The pitfalls to that approach are well known to anyone familiar with Agile:
  • developers tend to focus on fulfilling the stated requirements rather than looking for ways to provide maximum value
  • the product owners don't get any opportunities to try out what they've asked for before it's locked down, thereby missing the chance to make it better
  • all features get started more or less at once, and any deliverables that end up being abandoned late in the project (when things inevitably run long) have usually had considerable work done on them, all of which was wasted effort that extended the project timeline unnecessarily
  • there are all kinds of openings for aspects of the requirements to be "lost in translation" between the Product Manager and Business Analyst, or between the B.A. and the Programmers
  • the development team is often kept at arm's length from the product team, reinforcing the "us vs them" mentality and denying both groups the opportunity to put their heads together and design something better than whatever each could come up with on their own
and so on.

When you consider all of the obstacles standing in the way of success in a scenario like this, it's sometimes mind-boggling that any traditional software projects ever succeed (about 1/4 to 1/3 do, last I checked). All you need is a Product Manager like the one being parodied in the link above, or a Business Analyst who's weak in business-speak or requirements-speak (or both), or a Developer who isn't all that good at adhering to a written specification, and you end up with a delivery of functionality that isn't going to make anyone happy... assuming it ever emerges out of the Quality Assurance phase at all, after dozens or hundreds of last minute changes have been made to it once people actually got their hands on it outside the development team.

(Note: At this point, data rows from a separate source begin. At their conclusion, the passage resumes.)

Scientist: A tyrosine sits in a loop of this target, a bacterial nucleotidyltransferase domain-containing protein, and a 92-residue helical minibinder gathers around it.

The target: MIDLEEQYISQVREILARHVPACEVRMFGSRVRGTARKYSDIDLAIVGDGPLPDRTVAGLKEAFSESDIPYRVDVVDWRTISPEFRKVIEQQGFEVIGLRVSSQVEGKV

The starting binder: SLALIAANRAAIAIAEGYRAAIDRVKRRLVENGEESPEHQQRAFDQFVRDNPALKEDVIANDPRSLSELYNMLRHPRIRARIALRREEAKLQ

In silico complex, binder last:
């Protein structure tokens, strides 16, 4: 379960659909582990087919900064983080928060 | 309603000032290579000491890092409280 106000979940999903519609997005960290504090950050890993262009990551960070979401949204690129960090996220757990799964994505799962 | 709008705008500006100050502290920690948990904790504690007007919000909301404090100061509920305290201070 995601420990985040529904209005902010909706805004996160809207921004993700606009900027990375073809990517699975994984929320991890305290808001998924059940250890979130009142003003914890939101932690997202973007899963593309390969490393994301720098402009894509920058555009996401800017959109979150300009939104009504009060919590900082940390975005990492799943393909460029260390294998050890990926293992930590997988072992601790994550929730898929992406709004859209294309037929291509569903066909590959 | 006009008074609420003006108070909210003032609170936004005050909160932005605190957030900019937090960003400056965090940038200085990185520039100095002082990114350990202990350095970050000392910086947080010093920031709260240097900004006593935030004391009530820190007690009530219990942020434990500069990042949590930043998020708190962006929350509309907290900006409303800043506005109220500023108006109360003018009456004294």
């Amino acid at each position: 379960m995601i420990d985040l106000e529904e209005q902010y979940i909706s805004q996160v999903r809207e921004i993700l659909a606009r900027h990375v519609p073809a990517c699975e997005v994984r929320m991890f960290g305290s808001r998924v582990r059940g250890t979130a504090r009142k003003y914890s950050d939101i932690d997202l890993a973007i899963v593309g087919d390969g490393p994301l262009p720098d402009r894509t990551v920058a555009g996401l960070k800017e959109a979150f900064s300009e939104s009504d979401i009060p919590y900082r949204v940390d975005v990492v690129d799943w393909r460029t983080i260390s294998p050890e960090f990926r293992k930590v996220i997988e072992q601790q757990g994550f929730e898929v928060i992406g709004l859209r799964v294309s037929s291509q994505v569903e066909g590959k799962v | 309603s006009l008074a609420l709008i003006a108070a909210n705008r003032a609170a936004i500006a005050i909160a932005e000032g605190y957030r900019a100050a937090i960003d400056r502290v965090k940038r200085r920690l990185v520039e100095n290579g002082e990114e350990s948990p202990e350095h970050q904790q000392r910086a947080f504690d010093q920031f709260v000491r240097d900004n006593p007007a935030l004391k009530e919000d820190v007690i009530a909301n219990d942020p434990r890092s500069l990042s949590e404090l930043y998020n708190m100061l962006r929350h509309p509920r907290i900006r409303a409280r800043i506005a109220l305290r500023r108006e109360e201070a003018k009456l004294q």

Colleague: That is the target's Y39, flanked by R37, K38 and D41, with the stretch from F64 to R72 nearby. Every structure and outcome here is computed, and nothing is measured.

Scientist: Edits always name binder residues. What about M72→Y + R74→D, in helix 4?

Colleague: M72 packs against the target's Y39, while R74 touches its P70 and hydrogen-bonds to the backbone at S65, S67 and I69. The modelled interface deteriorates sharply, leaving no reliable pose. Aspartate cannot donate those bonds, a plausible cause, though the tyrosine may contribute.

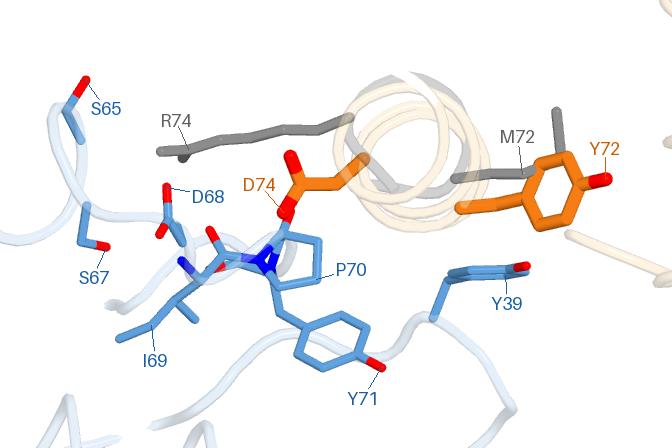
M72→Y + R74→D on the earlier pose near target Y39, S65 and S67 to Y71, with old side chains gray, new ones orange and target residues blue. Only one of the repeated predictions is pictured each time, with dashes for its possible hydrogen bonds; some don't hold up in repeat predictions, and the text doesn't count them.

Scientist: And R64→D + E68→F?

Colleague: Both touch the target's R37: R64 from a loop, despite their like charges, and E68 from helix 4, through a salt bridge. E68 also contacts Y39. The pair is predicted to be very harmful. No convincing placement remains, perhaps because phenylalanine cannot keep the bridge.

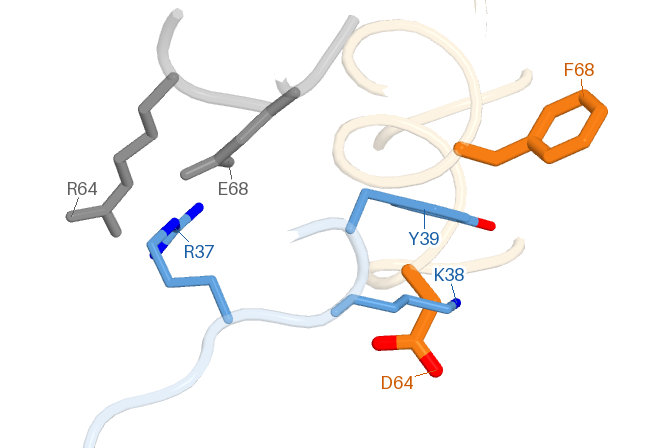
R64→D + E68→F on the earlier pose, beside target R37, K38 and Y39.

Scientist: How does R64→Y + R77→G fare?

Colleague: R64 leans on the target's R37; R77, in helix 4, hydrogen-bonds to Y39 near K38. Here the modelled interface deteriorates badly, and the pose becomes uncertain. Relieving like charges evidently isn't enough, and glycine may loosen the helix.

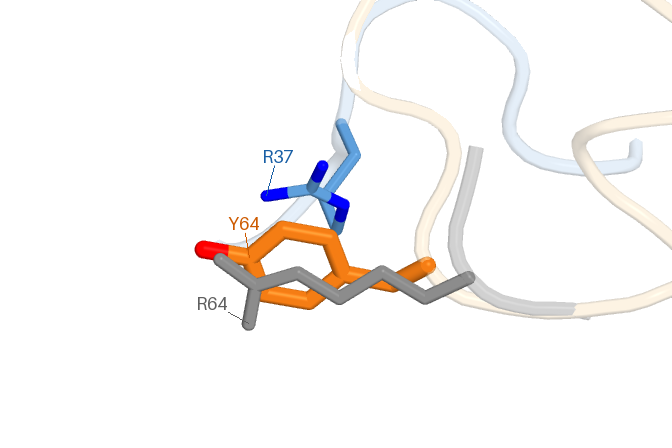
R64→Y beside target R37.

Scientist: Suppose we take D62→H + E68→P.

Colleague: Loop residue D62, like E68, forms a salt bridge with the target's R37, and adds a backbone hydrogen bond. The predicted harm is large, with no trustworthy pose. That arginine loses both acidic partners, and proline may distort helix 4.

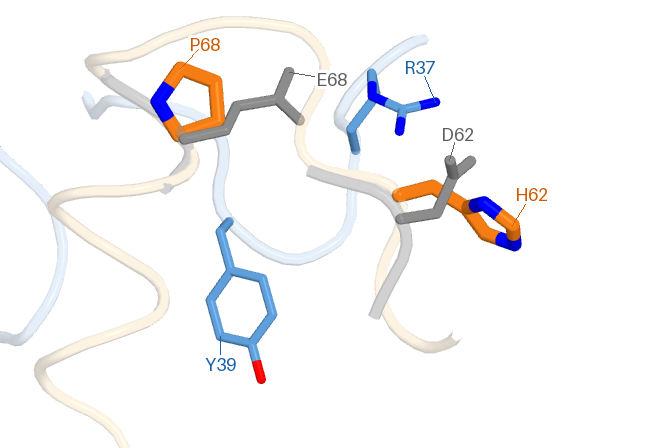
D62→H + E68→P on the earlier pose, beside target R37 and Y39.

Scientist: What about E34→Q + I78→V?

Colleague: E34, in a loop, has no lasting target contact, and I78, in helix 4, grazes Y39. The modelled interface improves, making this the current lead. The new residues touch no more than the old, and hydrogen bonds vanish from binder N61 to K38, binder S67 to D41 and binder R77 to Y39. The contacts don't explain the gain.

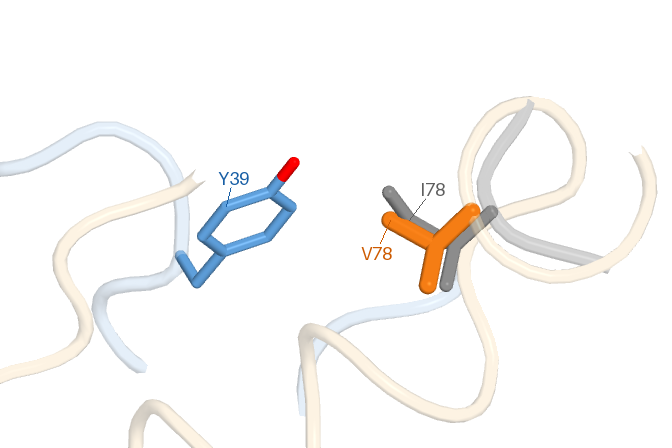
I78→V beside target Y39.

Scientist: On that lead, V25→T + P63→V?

While an iterative approach might not work all that well when designing and building a home, it has a lot of advantages when it comes to software. For example, it's a rare product person who wouldn't relish the opportunity to touch and feel a new set of features early enough in the proceedings to allow for alterations. The trick, of course, is to get such a person's head around the notion that you'll be delivering their requirements in bits and pieces (in priority order, assuming that you can get them to sit down and actually prioritize their wish list!). Some people in that role have become so accustomed to an "all or nothing" setup that showing them one subset of finished functionality incorrectly conveys the impression that it's all done! I've also heard product representatives claim that they didn't have time to review features as they came out, which of course raises the question: what in your job description could possibly be more important than ensuring that the best possible features show up in your product(s)? That kind of thinking just seems nutty to me, but I'm sure they must have their reasons.

For the last big programming job I had, I was lucky enough to have the perfect business person. The project was the creation of our Meal Planner Application, which I wrote in our basement over the 2004 Christmas holidays. And Vicki was my "customer." She had a good idea what she wanted by way of functionality, and I just kept showing her what I thought she'd asked for, until we got it right. If she'd been forced to write out in full what she imagined she'd need, before I ever started coding, I doubt that we'd ever have gotten that thing off the ground. But instead we did it iteratively (long before I'd ever heard of Agile) and ended up with a product that's still being used today, almost 5 years later. It's really too bad more organizations can't see the value in working that way.